++++ SOURCE DATA ++++
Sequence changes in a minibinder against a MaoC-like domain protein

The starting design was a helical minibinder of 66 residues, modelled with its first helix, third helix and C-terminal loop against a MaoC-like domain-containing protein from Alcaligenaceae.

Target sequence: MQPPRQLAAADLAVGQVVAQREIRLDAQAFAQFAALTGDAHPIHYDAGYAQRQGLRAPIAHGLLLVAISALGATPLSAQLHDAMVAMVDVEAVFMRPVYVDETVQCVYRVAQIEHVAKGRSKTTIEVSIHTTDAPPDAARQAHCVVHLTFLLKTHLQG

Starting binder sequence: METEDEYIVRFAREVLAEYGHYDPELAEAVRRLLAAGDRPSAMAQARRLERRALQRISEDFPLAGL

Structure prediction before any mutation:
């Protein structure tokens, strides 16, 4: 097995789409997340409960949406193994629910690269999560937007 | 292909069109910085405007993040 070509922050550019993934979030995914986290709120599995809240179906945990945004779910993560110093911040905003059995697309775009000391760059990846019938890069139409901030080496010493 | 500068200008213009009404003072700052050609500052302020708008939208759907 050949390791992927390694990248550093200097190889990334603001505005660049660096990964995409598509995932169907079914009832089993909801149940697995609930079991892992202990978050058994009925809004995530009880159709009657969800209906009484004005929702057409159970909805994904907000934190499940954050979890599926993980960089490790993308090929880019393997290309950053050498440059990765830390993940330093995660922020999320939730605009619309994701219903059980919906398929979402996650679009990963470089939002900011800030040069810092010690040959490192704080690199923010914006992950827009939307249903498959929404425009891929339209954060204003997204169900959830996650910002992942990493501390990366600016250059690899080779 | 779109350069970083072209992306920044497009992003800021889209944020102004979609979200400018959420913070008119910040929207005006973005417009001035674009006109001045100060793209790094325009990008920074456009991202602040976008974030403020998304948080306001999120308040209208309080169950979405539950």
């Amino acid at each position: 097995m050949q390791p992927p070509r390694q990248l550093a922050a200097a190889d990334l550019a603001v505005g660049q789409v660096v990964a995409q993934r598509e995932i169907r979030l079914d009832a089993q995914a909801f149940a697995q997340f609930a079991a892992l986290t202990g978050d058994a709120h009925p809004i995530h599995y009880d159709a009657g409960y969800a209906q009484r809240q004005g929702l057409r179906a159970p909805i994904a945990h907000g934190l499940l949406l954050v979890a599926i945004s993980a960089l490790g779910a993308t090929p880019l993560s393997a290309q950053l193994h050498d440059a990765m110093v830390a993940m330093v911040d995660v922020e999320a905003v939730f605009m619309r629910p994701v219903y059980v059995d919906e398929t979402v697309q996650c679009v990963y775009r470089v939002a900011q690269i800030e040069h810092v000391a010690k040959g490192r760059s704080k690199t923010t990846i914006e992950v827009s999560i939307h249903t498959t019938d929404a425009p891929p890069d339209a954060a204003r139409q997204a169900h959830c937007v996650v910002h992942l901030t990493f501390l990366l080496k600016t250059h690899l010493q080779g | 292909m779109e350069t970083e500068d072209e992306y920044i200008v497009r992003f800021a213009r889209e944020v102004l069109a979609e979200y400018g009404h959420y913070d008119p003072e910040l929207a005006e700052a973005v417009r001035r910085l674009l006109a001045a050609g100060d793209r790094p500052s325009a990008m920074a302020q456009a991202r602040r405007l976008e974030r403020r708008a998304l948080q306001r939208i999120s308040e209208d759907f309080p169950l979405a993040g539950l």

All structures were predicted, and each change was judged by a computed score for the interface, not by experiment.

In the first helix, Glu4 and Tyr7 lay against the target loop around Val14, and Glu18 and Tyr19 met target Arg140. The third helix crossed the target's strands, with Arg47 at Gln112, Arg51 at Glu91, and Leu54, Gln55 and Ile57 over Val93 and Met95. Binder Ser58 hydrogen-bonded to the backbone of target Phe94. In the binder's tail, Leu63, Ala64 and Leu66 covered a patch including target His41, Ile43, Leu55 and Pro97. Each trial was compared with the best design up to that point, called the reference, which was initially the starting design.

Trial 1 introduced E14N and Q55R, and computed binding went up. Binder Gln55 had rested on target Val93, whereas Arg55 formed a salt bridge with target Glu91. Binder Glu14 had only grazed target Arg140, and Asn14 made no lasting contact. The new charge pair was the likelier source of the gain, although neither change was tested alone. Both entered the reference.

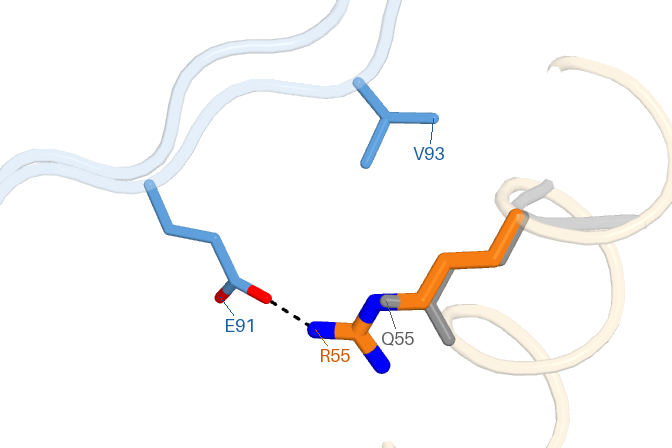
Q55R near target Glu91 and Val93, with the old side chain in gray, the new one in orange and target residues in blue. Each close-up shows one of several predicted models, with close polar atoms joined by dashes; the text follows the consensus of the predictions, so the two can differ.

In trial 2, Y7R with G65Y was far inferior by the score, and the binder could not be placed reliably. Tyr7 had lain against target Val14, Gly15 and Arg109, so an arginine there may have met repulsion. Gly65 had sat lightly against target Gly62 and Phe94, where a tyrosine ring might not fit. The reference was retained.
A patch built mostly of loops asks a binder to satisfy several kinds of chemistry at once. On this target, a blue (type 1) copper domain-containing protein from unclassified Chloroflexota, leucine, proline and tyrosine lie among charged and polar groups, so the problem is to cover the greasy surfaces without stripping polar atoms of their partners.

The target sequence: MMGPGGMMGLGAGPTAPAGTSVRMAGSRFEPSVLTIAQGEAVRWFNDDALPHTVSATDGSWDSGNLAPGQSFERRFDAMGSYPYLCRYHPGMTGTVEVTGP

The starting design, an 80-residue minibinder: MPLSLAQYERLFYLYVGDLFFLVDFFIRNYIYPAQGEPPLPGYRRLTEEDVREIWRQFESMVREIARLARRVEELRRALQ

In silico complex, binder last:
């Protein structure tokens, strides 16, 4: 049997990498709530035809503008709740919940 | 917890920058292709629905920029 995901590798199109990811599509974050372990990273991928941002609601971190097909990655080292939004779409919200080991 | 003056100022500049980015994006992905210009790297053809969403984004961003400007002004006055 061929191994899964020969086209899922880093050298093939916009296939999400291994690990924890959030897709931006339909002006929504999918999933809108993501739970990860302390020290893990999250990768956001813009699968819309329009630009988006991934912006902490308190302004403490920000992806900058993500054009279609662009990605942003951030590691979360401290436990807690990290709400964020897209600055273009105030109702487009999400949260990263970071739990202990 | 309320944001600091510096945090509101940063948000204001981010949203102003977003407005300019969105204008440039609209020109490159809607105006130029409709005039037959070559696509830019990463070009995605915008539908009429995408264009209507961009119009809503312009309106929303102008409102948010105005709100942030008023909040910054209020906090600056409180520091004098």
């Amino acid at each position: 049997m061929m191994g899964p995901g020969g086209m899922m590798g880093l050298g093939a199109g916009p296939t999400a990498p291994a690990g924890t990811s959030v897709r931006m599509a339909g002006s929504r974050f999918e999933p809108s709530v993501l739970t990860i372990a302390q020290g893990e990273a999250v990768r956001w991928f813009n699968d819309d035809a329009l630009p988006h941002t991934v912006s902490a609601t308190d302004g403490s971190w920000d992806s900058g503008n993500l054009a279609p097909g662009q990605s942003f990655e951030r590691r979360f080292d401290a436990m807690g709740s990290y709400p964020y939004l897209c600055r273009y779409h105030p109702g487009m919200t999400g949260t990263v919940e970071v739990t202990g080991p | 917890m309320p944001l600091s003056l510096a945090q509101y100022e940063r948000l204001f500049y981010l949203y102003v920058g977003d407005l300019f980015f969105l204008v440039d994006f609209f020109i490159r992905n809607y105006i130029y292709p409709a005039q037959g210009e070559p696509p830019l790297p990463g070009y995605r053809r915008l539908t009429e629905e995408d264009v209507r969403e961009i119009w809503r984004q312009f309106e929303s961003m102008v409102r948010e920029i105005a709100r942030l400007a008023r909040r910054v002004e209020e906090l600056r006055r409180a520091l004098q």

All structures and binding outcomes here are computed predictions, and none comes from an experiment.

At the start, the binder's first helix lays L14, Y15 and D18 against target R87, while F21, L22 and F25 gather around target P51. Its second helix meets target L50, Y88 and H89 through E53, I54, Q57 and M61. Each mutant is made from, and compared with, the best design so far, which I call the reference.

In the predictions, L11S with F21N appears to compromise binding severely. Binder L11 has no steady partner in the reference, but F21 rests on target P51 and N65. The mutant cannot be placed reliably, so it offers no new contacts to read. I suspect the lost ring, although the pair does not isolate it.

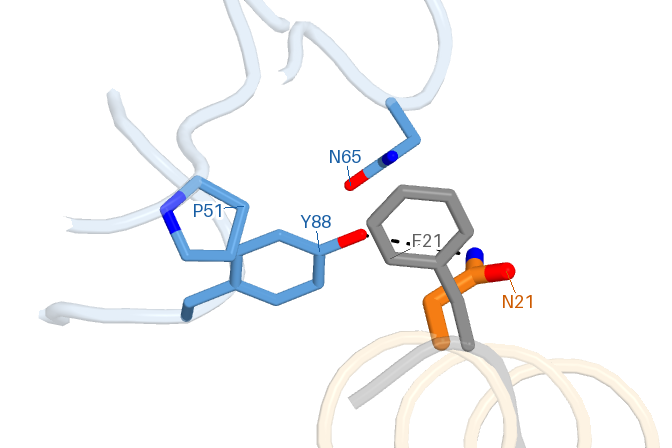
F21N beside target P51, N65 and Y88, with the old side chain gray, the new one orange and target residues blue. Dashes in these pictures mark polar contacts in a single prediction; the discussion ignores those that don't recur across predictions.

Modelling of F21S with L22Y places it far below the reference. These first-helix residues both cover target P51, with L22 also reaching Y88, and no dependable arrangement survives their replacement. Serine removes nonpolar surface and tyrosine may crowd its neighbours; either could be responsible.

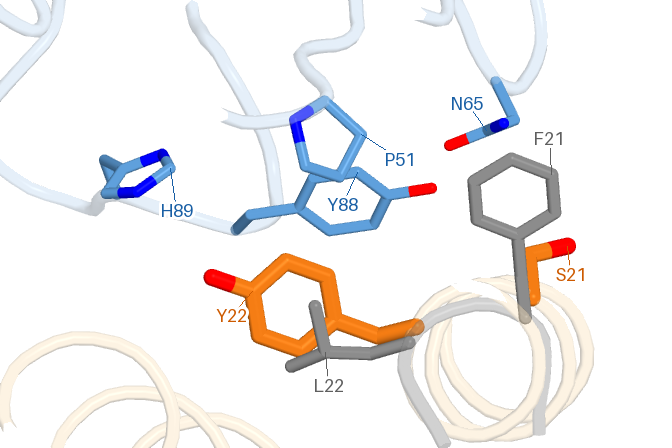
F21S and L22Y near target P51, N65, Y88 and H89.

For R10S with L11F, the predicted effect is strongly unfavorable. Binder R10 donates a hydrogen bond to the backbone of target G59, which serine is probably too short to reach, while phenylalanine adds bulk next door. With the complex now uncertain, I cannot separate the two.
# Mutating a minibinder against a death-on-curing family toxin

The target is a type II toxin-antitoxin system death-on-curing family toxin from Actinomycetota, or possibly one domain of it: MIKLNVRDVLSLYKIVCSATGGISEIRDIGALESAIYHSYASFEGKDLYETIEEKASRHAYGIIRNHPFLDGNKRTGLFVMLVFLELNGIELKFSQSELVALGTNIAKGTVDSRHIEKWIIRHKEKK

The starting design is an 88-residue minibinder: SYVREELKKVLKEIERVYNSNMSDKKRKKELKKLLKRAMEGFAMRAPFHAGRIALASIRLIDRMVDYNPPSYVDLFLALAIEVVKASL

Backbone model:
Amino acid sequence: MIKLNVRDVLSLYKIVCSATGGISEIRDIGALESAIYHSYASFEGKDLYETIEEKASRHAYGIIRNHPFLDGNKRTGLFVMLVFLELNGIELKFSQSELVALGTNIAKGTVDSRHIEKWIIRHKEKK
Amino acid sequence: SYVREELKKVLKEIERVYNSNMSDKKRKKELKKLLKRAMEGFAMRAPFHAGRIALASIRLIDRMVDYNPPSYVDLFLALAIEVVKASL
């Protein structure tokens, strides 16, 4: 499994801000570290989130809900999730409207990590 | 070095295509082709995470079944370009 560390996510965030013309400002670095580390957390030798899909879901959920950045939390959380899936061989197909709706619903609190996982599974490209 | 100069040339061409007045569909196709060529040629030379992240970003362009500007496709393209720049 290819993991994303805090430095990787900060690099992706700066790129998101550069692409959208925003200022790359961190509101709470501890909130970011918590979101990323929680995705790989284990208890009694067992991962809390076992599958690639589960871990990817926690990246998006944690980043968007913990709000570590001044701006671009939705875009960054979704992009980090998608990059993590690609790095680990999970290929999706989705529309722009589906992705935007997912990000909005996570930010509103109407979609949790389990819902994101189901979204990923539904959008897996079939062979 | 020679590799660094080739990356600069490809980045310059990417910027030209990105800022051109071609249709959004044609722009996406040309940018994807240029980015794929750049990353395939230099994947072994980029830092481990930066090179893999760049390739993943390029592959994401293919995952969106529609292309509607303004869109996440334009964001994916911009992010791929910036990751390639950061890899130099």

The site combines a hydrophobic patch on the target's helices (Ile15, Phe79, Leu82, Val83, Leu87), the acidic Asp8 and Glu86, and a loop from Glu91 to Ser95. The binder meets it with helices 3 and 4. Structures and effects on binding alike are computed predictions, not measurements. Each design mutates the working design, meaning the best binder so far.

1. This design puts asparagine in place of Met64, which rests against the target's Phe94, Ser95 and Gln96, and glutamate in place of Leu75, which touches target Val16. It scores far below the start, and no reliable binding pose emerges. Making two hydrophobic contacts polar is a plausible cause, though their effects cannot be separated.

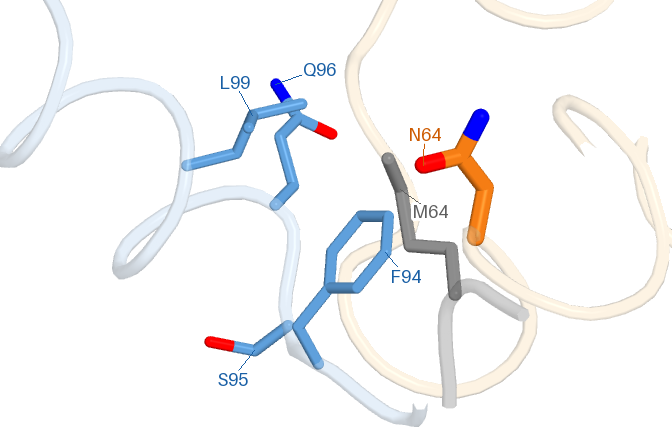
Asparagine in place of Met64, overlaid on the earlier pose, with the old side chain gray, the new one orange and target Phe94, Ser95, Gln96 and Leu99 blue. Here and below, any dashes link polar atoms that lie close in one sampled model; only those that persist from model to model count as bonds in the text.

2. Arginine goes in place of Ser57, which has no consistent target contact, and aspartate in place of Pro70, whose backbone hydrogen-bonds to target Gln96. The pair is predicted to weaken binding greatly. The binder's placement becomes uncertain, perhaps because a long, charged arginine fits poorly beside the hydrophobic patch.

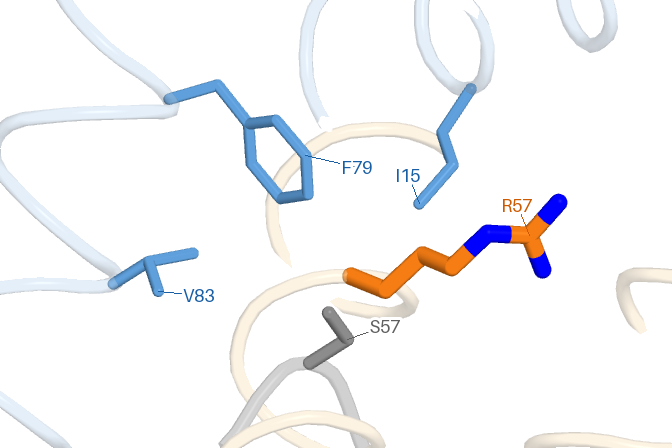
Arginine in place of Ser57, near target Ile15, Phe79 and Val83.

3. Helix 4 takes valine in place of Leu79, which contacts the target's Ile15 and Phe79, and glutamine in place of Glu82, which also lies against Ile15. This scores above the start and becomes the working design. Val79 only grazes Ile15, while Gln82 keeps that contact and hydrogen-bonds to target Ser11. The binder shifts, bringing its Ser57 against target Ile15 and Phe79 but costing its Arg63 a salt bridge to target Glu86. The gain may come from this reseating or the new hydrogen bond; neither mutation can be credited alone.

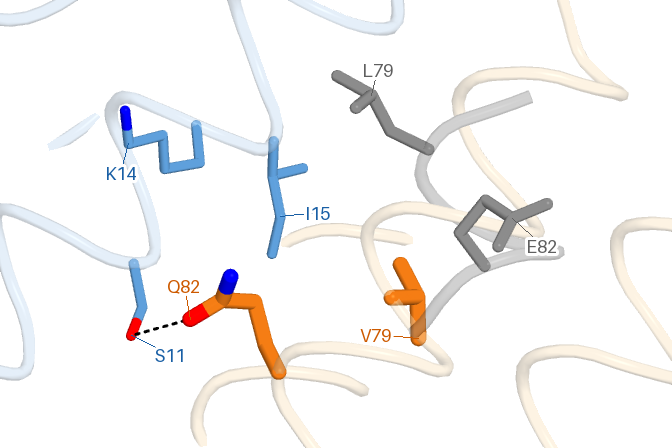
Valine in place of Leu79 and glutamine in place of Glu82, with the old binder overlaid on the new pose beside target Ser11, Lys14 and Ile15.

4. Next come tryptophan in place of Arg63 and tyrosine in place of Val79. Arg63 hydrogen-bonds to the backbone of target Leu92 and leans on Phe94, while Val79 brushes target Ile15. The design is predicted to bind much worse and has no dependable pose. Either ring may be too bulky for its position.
++++
Look through the listing above and copy each line with the word "working" in it.

The site combines a hydrophobic patch on the target's helices (Ile15, Phe79, Leu82, Val83, Leu87), the acidic Asp8 and Glu86, and a loop from Glu91 to Ser95. The binder meets it with helices 3 and 4. Structures and effects on binding alike are computed predictions, not measurements. Each design mutates the working design, meaning the best binder so far.
3. Helix 4 takes valine in place of Leu79, which contacts the target's Ile15 and Phe79, and glutamine in place of Glu82, which also lies against Ile15. This scores above the start and becomes the working design. Val79 only grazes Ile15, while Gln82 keeps that contact and hydrogen-bonds to target Ser11. The binder shifts, bringing its Ser57 against target Ile15 and Phe79 but costing its Arg63 a salt bridge to target Glu86. The gain may come from this reseating or the new hydrogen bond; neither mutation can be credited alone.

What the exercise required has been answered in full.